## EXERCISE REQUIREMENTS
Here is a block of entries. Write out its lines exactly, from the first through the one containing "Co-folded model of".

╭─ DATA TO EXAMINE

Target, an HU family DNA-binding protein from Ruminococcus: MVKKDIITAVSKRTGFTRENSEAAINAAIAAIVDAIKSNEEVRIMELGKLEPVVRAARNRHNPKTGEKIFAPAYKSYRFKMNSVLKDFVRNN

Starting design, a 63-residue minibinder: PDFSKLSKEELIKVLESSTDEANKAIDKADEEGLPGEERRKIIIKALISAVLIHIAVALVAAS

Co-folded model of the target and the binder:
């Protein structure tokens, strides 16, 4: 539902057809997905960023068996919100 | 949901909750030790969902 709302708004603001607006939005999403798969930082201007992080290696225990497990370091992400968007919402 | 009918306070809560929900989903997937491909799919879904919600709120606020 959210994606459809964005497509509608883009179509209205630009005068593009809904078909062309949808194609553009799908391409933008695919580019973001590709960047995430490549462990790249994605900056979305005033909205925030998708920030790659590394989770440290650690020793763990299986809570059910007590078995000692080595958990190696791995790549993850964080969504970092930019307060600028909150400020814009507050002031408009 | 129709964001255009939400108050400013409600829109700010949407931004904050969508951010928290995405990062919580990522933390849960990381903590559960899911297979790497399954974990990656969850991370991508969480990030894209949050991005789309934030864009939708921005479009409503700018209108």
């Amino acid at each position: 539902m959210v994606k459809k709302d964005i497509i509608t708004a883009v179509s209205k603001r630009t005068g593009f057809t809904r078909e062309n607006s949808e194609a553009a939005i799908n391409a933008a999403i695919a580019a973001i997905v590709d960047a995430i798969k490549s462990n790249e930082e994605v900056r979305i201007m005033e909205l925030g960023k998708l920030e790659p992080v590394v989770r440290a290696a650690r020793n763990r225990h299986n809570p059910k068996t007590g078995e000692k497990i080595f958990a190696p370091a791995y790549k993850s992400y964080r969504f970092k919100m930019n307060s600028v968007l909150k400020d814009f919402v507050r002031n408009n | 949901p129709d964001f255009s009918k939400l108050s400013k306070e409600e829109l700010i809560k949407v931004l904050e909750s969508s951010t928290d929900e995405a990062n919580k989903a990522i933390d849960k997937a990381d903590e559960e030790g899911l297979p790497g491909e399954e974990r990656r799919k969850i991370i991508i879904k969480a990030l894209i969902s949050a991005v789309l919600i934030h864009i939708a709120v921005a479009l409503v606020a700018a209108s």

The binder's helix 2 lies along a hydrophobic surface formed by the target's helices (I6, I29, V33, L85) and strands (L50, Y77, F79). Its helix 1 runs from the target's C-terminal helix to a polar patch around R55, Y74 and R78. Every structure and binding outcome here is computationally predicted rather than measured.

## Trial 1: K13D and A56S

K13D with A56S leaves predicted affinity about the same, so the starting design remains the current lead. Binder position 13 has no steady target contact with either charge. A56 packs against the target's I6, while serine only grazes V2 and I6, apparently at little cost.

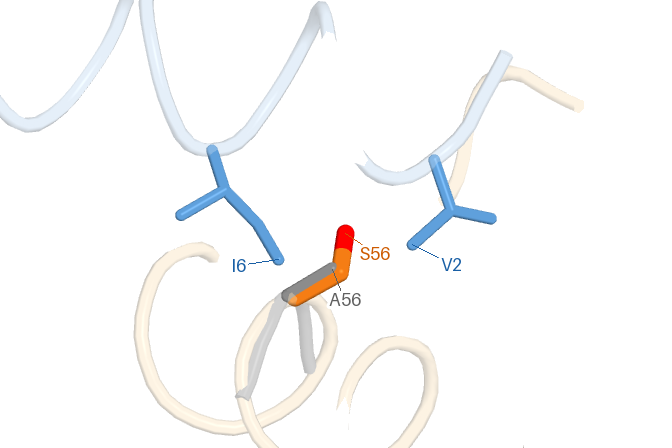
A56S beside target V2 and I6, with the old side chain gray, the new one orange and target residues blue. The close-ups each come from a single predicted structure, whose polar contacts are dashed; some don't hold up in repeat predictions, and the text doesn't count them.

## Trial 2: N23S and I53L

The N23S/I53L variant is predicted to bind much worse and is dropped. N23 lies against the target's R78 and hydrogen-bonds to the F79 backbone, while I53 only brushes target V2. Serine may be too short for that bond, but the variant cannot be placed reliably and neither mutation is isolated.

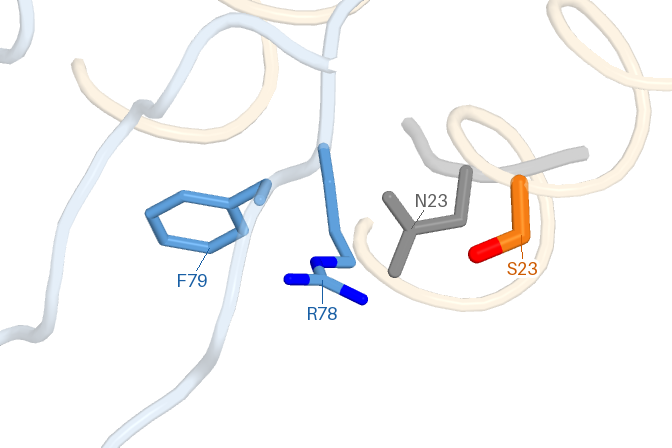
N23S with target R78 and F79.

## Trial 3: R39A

╰─

## FINISHED EXERCISE
Target, an HU family DNA-binding protein from Ruminococcus: MVKKDIITAVSKRTGFTRENSEAAINAAIAAIVDAIKSNEEVRIMELGKLEPVVRAARNRHNPKTGEKIFAPAYKSYRFKMNSVLKDFVRNN

Starting design, a 63-residue minibinder: PDFSKLSKEELIKVLESSTDEANKAIDKADEEGLPGEERRKIIIKALISAVLIHIAVALVAAS

Co-folded model of the target and the binder:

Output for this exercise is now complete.